Paris, Purna Warta – Macron menanggapi pertanyaan wartawan tentang kejahatan dan sentimen anti-Prancis di sejumlah negara Afrika. Presiden sedang dalam kunjungan tiga hari ke Aljazair yang kaya energi yang dimulai pada hari Jumat (26/8).
Aljazair telah menandai peringatan 60 tahun kemerdekaan.
Baca Juga : Palestina Dorong Keanggotaan Penuh PBB di Tengah Oposisi AS
“Saya hanya ingin mengatakan kepada pemuda Afrika: Jelaskan masalahnya kepada saya dan jangan terbawa suasana karena masa depan anda tidak terletak pada anti-Prancis,” kata Macron.

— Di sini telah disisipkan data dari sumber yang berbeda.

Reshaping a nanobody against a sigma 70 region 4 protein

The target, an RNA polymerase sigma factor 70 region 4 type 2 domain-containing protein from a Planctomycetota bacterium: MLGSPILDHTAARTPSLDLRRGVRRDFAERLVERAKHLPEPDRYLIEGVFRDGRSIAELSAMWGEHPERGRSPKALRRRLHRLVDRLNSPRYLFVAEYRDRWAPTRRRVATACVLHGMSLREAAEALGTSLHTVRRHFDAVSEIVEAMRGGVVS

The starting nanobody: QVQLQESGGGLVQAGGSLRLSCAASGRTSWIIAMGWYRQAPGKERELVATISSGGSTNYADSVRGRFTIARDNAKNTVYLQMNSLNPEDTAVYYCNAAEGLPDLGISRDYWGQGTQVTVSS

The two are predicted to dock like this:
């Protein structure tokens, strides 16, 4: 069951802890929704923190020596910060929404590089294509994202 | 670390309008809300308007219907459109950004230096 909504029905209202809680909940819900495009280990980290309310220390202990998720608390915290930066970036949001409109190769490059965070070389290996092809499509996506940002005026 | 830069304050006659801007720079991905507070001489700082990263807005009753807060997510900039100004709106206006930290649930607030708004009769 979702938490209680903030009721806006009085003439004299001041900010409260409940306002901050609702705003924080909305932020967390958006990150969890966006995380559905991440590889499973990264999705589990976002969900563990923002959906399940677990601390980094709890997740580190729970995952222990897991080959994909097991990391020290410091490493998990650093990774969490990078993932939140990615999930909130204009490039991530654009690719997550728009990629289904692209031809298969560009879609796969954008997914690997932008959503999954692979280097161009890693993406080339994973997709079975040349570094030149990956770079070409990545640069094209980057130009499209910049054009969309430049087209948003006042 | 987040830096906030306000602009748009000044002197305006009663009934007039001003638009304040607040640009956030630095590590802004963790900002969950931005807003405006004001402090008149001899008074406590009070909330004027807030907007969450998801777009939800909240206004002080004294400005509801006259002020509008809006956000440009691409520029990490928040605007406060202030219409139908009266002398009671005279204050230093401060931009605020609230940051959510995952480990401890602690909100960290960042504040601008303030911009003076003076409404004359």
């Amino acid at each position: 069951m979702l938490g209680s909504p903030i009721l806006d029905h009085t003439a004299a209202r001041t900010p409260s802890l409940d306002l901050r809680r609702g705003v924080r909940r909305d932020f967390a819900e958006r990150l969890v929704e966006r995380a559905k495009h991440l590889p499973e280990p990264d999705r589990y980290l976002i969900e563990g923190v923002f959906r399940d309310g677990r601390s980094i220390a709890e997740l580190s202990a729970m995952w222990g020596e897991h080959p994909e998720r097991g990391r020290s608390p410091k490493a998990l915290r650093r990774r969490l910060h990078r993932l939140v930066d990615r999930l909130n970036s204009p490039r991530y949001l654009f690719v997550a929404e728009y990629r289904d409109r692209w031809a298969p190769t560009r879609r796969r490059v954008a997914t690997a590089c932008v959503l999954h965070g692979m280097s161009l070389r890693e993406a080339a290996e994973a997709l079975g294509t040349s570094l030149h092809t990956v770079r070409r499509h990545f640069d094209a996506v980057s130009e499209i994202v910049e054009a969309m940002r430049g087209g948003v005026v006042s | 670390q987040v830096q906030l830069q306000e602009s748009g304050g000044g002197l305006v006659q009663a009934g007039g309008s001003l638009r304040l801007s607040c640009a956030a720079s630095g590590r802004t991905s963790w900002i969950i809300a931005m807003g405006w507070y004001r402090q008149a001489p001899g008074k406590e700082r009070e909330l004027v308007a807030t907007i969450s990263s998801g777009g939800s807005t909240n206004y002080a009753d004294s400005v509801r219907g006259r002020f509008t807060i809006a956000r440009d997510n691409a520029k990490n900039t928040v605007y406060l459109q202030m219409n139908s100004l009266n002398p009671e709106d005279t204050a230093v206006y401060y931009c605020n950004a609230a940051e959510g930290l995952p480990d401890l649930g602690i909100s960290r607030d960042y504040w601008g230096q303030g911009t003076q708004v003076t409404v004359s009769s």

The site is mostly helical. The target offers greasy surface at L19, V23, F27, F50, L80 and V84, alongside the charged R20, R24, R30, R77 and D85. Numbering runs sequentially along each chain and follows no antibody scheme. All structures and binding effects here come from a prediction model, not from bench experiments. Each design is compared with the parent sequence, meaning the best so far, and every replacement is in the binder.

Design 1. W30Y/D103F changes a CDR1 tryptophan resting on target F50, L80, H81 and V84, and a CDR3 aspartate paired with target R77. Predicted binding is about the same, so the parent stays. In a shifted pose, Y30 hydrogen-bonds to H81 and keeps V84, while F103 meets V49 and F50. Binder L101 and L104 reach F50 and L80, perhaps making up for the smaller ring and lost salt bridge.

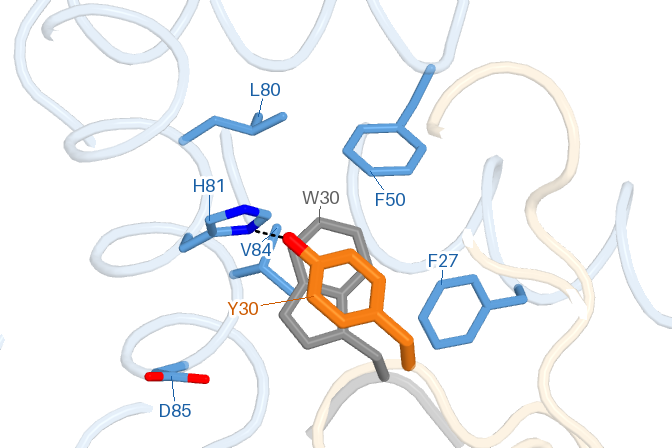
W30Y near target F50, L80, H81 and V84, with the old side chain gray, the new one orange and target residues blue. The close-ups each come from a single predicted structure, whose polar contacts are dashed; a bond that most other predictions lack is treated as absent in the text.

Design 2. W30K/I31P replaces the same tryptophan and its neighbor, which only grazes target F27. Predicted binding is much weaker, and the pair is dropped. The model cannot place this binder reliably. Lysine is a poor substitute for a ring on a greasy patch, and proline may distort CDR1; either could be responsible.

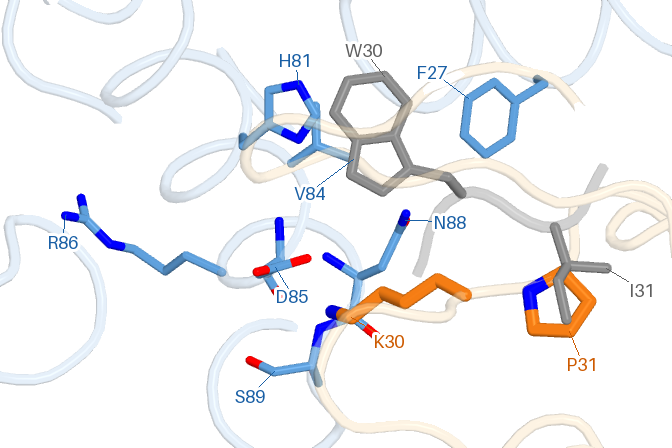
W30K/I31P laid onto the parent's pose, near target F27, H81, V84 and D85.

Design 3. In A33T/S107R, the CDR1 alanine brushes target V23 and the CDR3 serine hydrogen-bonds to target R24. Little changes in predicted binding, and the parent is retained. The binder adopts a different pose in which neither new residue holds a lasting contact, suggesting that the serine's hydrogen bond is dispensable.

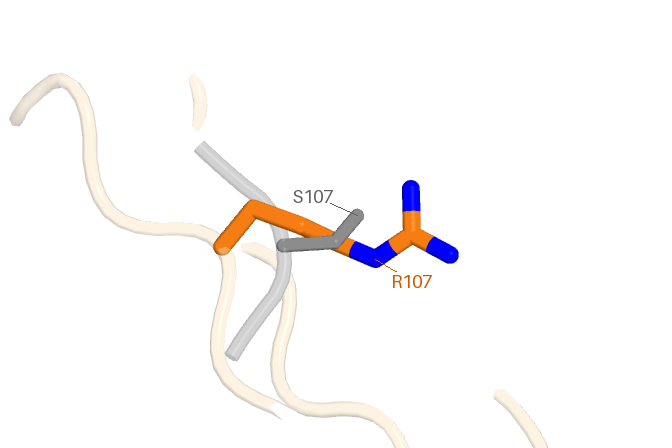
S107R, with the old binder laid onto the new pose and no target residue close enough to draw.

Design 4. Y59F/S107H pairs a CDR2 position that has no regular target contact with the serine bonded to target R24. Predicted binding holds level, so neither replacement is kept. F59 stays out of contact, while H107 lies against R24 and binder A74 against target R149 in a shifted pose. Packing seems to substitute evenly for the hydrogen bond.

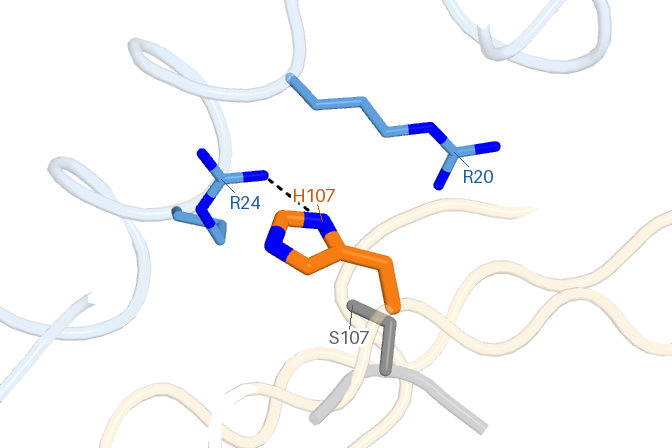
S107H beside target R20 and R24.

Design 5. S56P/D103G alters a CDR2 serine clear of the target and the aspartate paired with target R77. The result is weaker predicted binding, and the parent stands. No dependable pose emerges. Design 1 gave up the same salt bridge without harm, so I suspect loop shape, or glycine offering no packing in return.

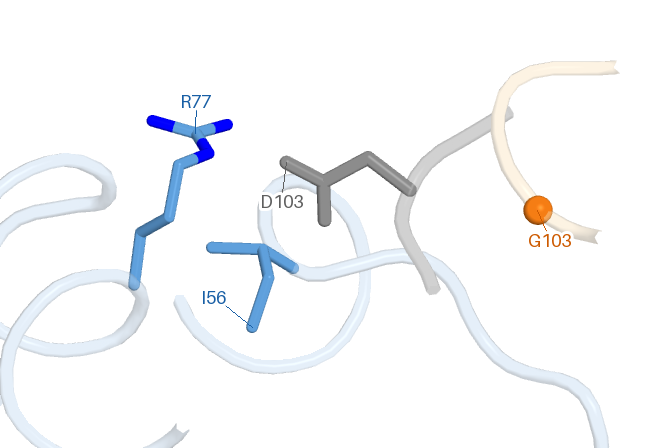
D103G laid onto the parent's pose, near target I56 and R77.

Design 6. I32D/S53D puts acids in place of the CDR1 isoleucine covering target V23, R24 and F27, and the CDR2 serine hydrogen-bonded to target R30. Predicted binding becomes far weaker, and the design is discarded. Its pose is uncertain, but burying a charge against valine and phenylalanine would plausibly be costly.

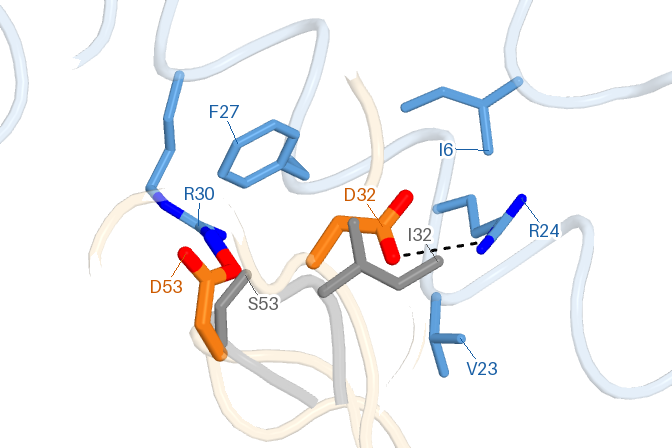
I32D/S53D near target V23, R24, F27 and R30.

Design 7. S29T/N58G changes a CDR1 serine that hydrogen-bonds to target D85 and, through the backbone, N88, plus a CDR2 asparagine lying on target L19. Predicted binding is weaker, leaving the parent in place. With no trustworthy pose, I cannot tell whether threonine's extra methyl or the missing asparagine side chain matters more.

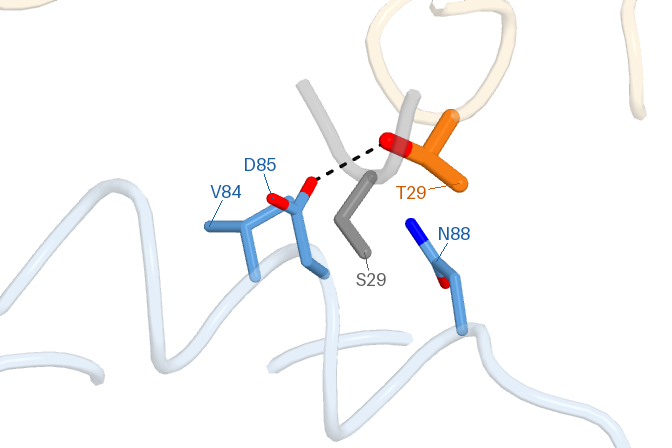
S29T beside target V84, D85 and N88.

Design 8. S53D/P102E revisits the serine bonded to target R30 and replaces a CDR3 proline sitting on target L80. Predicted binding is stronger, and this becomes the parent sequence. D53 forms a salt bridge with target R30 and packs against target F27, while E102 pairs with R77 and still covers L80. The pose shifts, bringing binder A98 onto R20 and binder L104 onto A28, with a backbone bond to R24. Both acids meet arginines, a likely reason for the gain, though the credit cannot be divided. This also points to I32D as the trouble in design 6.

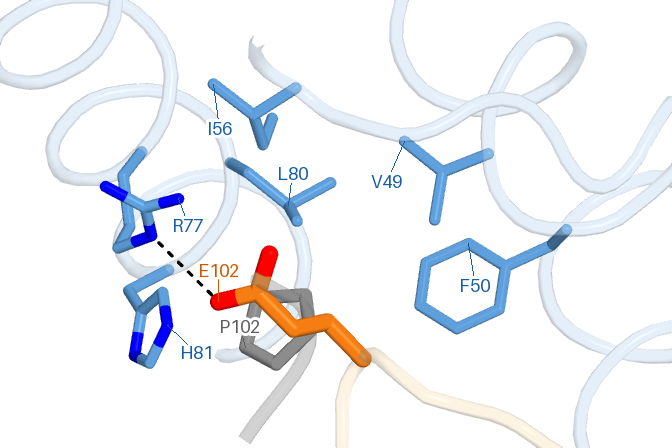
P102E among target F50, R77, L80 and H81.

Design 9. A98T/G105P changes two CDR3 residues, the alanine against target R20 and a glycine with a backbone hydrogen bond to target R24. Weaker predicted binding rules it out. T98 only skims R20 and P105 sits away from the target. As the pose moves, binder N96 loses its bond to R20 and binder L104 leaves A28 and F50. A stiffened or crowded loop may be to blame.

Dia mengatakan Prancis dikritik karena masa lalu, “karena kami telah membiarkan kesalahpahaman berakar untuk waktu yang lama dan juga karena ada manipulasi besar-besaran.”
Macron memperingatkan pemuda Afrika terhadap manipulasi besar-besaran di balik jaringan yang dijalankan secara rahasia oleh pasukan yang menggambarkan Prancis sebagai musuh negara mereka.
“Mari kita perjelas, banyak aktivis Islam politik memiliki musuh dengan Prancis, banyak jaringan yang secara sembunyi-sembunyi digerakkan oleh Turki, Rusia dan Cina memiliki musuh dengan Prancis,” katanya sembari mencela dan mengatakan adanya rencana pengaruh neo-kolonial dan imperialis dari negara-negara itu.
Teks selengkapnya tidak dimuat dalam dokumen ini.